■ **Task item**
Copying task for the records below: reproduce each one exactly and drop the pictures.

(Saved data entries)
________
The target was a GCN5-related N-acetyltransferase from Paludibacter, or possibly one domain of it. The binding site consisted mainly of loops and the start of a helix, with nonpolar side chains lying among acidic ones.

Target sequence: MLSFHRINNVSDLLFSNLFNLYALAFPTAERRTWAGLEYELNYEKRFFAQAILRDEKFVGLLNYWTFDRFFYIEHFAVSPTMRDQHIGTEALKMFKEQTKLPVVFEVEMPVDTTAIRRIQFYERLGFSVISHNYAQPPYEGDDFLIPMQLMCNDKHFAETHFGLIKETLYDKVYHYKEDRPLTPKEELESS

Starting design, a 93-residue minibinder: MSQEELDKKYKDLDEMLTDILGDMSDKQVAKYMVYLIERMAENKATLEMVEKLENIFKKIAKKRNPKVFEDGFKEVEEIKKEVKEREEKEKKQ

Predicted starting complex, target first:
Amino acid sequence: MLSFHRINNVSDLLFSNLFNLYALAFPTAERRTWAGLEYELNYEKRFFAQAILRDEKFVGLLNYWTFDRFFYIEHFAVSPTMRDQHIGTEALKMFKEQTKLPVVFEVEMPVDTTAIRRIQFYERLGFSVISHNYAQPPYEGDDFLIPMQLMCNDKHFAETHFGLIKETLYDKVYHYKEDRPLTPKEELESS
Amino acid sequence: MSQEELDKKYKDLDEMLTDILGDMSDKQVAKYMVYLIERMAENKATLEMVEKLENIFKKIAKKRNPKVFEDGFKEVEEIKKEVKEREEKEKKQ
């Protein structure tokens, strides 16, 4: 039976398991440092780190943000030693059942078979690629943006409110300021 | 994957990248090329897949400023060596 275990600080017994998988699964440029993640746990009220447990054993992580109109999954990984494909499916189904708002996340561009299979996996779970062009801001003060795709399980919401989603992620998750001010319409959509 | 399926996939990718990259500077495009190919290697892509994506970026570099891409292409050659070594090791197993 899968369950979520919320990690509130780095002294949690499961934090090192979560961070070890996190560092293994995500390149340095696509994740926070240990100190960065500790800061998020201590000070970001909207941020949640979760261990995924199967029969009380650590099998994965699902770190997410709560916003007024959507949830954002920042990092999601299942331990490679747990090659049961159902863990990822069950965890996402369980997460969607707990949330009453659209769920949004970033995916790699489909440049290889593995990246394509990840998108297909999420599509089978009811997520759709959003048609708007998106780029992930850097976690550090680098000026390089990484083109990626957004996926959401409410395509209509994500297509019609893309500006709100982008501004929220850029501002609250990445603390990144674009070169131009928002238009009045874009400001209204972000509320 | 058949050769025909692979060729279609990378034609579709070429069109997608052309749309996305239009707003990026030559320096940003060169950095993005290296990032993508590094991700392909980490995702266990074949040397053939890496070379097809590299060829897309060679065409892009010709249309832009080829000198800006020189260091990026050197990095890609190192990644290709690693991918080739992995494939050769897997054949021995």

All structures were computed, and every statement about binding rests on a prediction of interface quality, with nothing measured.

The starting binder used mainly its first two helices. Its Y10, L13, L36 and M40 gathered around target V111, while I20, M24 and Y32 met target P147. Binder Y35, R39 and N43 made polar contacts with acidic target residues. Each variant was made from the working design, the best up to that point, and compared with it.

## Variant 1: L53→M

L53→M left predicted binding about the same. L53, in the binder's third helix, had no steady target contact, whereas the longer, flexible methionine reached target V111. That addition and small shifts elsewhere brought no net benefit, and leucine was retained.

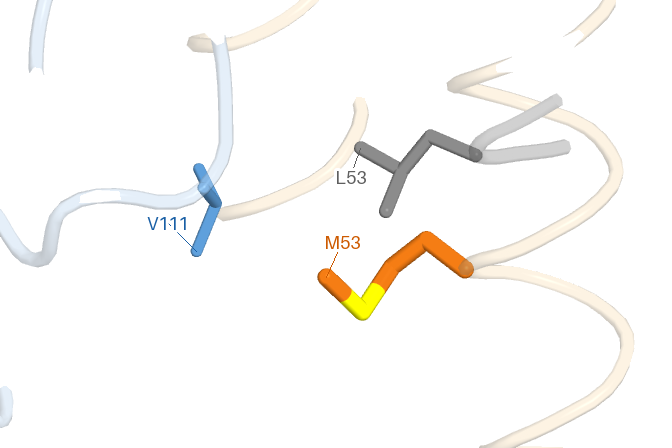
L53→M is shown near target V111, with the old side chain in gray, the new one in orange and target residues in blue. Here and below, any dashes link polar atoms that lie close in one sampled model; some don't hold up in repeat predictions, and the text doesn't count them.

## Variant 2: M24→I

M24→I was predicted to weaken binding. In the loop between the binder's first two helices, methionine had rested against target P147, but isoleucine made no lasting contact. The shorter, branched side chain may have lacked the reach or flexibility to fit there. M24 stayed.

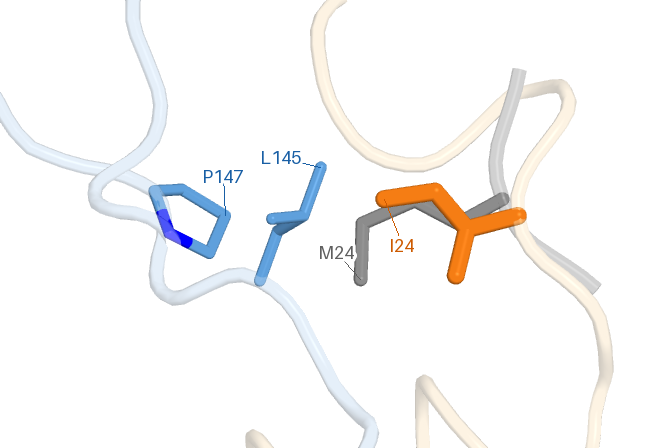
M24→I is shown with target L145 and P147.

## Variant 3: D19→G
________
■ **Problem solution**
The target was a GCN5-related N-acetyltransferase from Paludibacter, or possibly one domain of it. The binding site consisted mainly of loops and the start of a helix, with nonpolar side chains lying among acidic ones.

Target sequence: MLSFHRINNVSDLLFSNLFNLYALAFPTAERRTWAGLEYELNYEKRFFAQAILRDEKFVGLLNYWTFDRFFYIEHFAVSPTMRDQHIGTEALKMFKEQTKLPVVFEVEMPVDTTAIRRIQFYERLGFSVISHNYAQPPYEGDDFLIPMQLMCNDKHFAETHFGLIKETLYDKVYHYKEDRPLTPKEELESS

Starting design, a 93-residue minibinder: MSQEELDKKYKDLDEMLTDILGDMSDKQVAKYMVYLIERMAENKATLEMVEKLENIFKKIAKKRNPKVFEDGFKEVEEIKKEVKEREEKEKKQ

Predicted starting complex, target first:
Amino acid sequence: MLSFHRINNVSDLLFSNLFNLYALAFPTAERRTWAGLEYELNYEKRFFAQAILRDEKFVGLLNYWTFDRFFYIEHFAVSPTMRDQHIGTEALKMFKEQTKLPVVFEVEMPVDTTAIRRIQFYERLGFSVISHNYAQPPYEGDDFLIPMQLMCNDKHFAETHFGLIKETLYDKVYHYKEDRPLTPKEELESS
Amino acid sequence: MSQEELDKKYKDLDEMLTDILGDMSDKQVAKYMVYLIERMAENKATLEMVEKLENIFKKIAKKRNPKVFEDGFKEVEEIKKEVKEREEKEKKQ
């Protein structure tokens, strides 16, 4: 039976398991440092780190943000030693059942078979690629943006409110300021 | 994957990248090329897949400023060596 275990600080017994998988699964440029993640746990009220447990054993992580109109999954990984494909499916189904708002996340561009299979996996779970062009801001003060795709399980919401989603992620998750001010319409959509 | 399926996939990718990259500077495009190919290697892509994506970026570099891409292409050659070594090791197993 899968369950979520919320990690509130780095002294949690499961934090090192979560961070070890996190560092293994995500390149340095696509994740926070240990100190960065500790800061998020201590000070970001909207941020949640979760261990995924199967029969009380650590099998994965699902770190997410709560916003007024959507949830954002920042990092999601299942331990490679747990090659049961159902863990990822069950965890996402369980997460969607707990949330009453659209769920949004970033995916790699489909440049290889593995990246394509990840998108297909999420599509089978009811997520759709959003048609708007998106780029992930850097976690550090680098000026390089990484083109990626957004996926959401409410395509209509994500297509019609893309500006709100982008501004929220850029501002609250990445603390990144674009070169131009928002238009009045874009400001209204972000509320 | 058949050769025909692979060729279609990378034609579709070429069109997608052309749309996305239009707003990026030559320096940003060169950095993005290296990032993508590094991700392909980490995702266990074949040397053939890496070379097809590299060829897309060679065409892009010709249309832009080829000198800006020189260091990026050197990095890609190192990644290709690693991918080739992995494939050769897997054949021995």

All structures were computed, and every statement about binding rests on a prediction of interface quality, with nothing measured.

The starting binder used mainly its first two helices. Its Y10, L13, L36 and M40 gathered around target V111, while I20, M24 and Y32 met target P147. Binder Y35, R39 and N43 made polar contacts with acidic target residues. Each variant was made from the working design, the best up to that point, and compared with it.

## Variant 1: L53→M

L53→M left predicted binding about the same. L53, in the binder's third helix, had no steady target contact, whereas the longer, flexible methionine reached target V111. That addition and small shifts elsewhere brought no net benefit, and leucine was retained.

L53→M is shown near target V111, with the old side chain in gray, the new one in orange and target residues in blue. Here and below, any dashes link polar atoms that lie close in one sampled model; some don't hold up in repeat predictions, and the text doesn't count them.

## Variant 2: M24→I

M24→I was predicted to weaken binding. In the loop between the binder's first two helices, methionine had rested against target P147, but isoleucine made no lasting contact. The shorter, branched side chain may have lacked the reach or flexibility to fit there. M24 stayed.

M24→I is shown with target L145 and P147.

## Variant 3: D19→G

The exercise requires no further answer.